- **Assignment**:
Check every line of the data below for the string "orange", and copy the ones that hold it.

+++

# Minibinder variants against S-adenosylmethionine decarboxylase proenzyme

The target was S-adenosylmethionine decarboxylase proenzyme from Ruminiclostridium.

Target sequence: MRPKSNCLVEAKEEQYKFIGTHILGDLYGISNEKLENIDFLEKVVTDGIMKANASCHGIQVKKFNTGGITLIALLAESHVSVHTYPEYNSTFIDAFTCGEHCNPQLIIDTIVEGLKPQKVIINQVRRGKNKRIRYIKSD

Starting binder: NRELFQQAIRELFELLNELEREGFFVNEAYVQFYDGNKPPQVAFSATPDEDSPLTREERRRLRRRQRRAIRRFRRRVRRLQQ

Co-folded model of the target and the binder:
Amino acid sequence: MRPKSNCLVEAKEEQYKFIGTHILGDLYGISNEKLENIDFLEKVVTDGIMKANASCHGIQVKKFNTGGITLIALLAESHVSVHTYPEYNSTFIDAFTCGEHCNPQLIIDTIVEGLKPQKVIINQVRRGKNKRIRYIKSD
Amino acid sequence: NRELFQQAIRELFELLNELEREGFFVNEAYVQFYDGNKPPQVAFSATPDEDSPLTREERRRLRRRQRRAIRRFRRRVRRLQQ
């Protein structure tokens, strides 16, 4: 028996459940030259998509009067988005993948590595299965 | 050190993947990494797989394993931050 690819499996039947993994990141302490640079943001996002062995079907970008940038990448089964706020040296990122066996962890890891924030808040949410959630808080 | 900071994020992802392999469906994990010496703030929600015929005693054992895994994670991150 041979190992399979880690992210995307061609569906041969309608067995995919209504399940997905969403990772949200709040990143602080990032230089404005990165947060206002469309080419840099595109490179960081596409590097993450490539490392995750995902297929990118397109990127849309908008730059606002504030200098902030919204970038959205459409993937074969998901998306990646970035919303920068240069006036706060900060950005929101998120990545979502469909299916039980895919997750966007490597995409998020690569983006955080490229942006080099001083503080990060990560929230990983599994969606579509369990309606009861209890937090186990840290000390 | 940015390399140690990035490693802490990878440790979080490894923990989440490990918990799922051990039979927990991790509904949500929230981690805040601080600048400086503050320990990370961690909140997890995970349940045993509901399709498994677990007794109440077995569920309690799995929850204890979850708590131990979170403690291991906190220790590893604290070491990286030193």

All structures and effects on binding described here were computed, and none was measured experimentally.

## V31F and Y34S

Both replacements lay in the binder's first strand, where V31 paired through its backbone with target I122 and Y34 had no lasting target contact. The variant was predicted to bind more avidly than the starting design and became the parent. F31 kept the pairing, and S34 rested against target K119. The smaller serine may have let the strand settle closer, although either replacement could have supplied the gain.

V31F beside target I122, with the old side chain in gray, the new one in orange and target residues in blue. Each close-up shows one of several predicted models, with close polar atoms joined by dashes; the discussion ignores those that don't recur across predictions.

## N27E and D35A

+++

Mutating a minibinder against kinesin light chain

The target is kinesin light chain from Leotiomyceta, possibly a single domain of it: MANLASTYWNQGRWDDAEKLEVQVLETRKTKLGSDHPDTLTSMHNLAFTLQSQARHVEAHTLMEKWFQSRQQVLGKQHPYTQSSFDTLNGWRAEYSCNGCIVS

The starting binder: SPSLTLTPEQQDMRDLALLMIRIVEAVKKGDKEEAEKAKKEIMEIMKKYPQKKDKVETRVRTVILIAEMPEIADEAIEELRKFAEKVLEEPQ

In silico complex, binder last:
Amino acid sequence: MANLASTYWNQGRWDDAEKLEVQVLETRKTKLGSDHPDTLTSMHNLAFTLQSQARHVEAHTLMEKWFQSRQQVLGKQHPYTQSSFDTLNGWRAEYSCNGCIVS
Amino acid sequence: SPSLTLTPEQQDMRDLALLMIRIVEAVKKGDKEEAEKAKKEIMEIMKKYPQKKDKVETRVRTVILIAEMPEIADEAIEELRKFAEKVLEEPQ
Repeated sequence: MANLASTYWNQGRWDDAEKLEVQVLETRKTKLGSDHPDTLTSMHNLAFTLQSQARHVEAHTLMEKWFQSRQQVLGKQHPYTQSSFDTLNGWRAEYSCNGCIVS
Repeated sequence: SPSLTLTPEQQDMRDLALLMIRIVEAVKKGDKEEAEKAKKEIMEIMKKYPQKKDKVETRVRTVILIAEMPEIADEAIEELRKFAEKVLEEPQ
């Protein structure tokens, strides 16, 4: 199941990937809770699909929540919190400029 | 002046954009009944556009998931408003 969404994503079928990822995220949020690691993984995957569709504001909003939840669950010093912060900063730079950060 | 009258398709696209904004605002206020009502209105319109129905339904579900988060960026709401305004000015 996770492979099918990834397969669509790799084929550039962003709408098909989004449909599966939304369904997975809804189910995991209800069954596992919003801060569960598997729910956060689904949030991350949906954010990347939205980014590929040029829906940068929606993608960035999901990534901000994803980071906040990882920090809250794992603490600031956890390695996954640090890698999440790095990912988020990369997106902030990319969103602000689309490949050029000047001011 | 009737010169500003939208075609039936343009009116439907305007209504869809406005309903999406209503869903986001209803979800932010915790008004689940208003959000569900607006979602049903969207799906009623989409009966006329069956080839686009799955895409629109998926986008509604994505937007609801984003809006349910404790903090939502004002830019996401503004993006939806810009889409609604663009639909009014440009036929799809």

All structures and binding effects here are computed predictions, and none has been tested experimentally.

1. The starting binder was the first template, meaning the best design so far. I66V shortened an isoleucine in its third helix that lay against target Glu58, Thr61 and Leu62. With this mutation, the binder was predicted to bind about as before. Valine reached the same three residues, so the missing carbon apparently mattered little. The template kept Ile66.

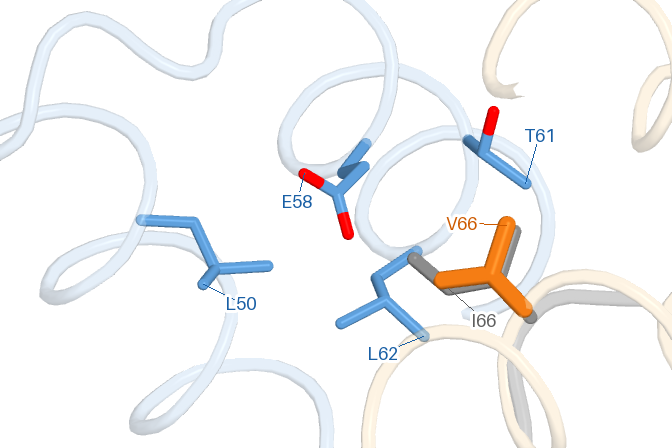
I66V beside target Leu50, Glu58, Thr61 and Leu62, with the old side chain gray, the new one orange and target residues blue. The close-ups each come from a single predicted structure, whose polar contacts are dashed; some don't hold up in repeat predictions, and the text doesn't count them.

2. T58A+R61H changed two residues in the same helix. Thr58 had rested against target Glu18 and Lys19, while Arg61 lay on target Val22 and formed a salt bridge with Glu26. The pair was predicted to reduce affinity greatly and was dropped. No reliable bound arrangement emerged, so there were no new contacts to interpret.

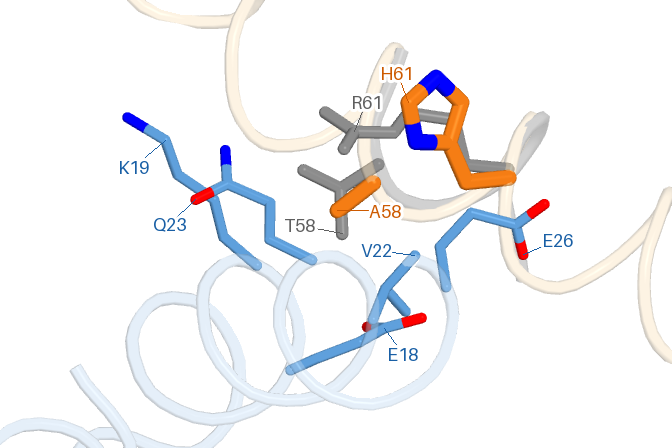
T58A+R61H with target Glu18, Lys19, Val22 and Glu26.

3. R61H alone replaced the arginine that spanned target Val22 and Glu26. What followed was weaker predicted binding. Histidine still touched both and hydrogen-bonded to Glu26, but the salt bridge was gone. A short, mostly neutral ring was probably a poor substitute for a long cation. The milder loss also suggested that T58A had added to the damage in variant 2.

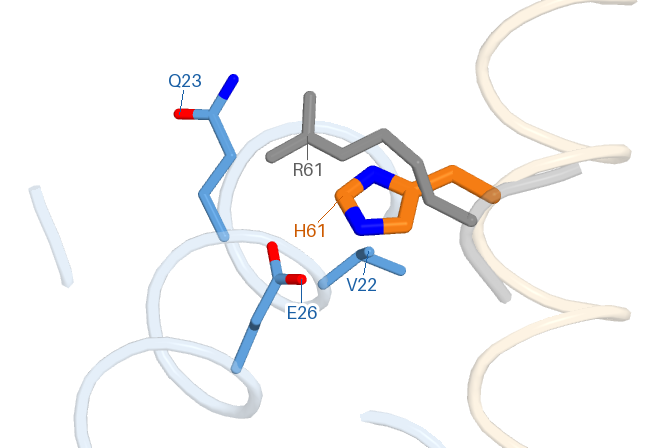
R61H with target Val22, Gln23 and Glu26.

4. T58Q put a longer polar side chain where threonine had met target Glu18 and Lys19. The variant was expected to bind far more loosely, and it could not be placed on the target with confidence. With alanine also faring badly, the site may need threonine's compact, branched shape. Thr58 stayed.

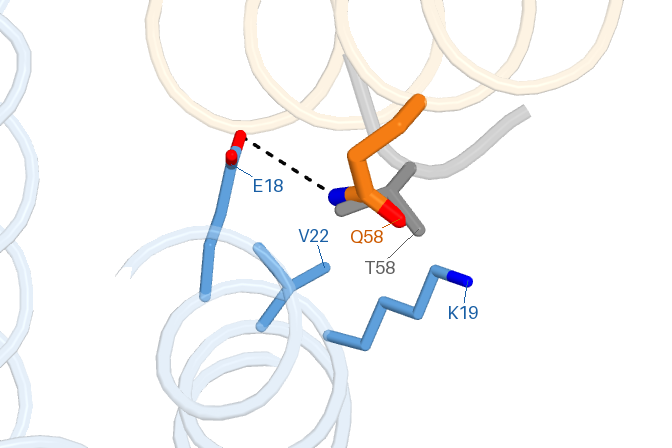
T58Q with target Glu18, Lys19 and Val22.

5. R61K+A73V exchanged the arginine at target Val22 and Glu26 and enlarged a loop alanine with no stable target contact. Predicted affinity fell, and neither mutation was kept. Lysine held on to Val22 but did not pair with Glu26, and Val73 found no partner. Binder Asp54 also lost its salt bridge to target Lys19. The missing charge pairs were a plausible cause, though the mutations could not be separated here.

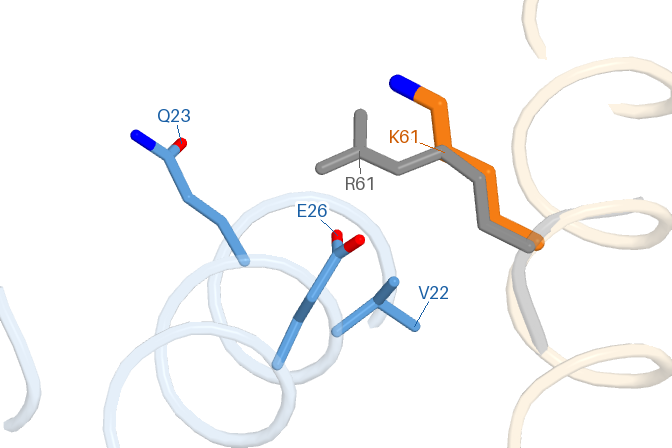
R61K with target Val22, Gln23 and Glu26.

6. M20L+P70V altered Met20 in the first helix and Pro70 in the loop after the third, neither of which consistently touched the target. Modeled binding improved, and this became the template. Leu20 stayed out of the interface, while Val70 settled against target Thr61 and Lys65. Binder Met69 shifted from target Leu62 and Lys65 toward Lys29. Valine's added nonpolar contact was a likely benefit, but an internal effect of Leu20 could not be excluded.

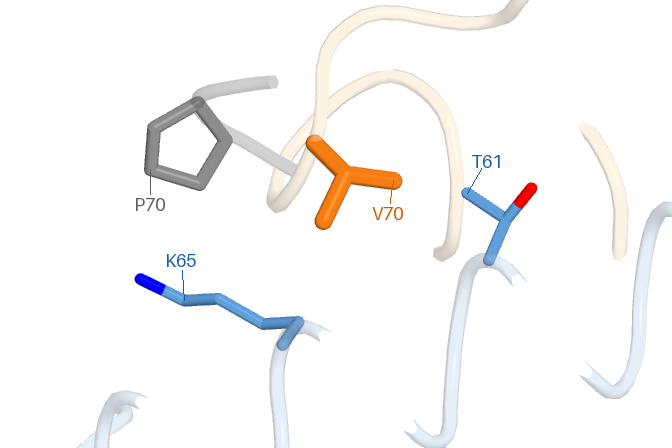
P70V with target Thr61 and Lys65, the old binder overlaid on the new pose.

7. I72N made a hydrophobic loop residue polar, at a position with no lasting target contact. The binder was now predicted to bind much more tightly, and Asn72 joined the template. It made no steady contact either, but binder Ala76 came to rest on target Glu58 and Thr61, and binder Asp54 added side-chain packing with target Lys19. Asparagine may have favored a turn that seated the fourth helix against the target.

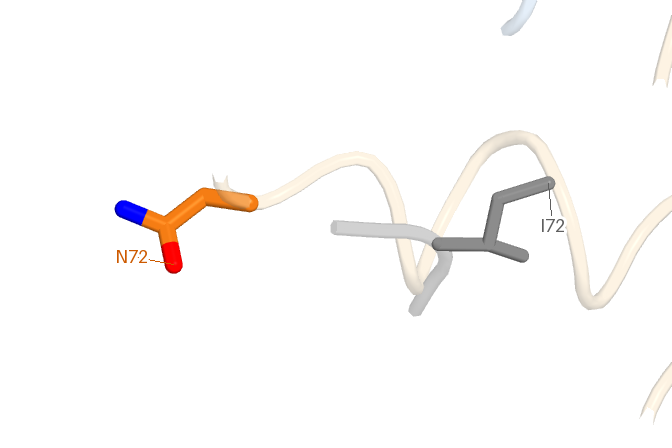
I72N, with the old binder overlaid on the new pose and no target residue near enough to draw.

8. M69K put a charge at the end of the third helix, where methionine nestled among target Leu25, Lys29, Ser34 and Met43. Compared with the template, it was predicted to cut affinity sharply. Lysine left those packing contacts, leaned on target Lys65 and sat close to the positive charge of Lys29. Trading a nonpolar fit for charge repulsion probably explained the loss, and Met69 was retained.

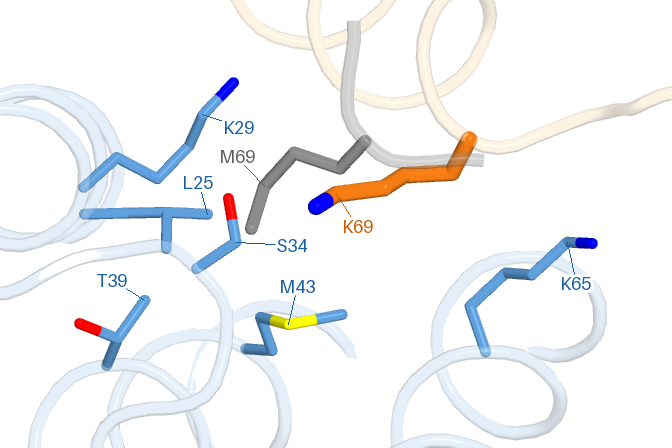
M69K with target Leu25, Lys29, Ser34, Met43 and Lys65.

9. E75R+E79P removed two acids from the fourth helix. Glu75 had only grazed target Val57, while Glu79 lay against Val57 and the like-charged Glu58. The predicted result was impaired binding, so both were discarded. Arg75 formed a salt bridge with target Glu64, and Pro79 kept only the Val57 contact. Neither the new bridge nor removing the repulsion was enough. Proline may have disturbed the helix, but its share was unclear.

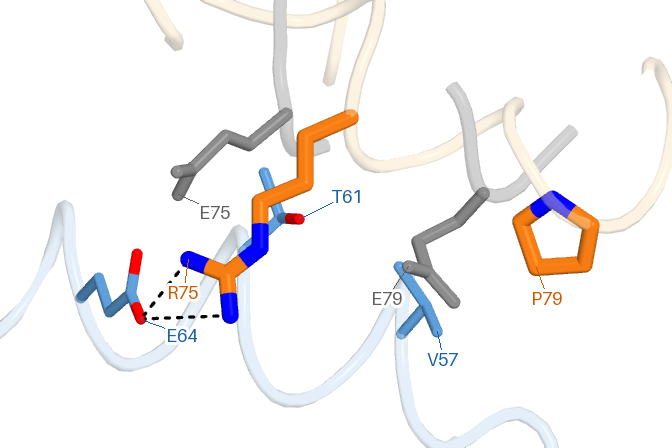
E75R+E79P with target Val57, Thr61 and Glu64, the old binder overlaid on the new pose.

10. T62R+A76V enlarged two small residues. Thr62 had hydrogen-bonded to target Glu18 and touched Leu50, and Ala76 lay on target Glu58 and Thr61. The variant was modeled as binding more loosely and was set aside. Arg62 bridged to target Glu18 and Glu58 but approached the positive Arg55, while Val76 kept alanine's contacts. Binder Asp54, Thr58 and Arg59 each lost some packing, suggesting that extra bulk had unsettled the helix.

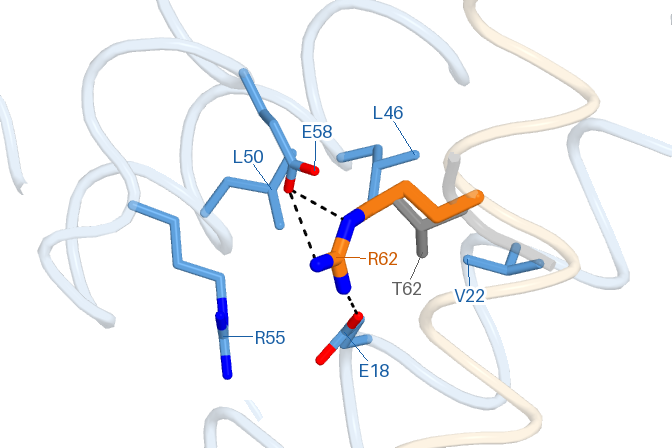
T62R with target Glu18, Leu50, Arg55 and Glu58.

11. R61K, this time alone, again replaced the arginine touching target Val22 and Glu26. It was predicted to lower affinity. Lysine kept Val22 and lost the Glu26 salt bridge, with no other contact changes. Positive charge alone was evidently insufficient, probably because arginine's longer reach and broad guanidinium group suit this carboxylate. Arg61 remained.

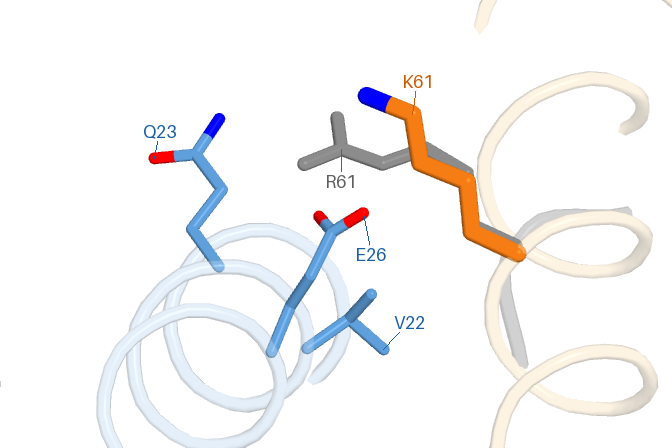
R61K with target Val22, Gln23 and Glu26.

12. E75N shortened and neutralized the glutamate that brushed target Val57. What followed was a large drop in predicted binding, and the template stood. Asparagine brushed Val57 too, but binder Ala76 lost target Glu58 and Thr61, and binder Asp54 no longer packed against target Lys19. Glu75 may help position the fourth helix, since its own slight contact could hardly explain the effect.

+++

- **Result below**:
V31F beside target I122, with the old side chain in gray, the new one in orange and target residues in blue. Each close-up shows one of several predicted models, with close polar atoms joined by dashes; the discussion ignores those that don't recur across predictions.
I66V beside target Leu50, Glu58, Thr61 and Leu62, with the old side chain gray, the new one orange and target residues blue. The close-ups each come from a single predicted structure, whose polar contacts are dashed; some don't hold up in repeat predictions, and the text doesn't count them.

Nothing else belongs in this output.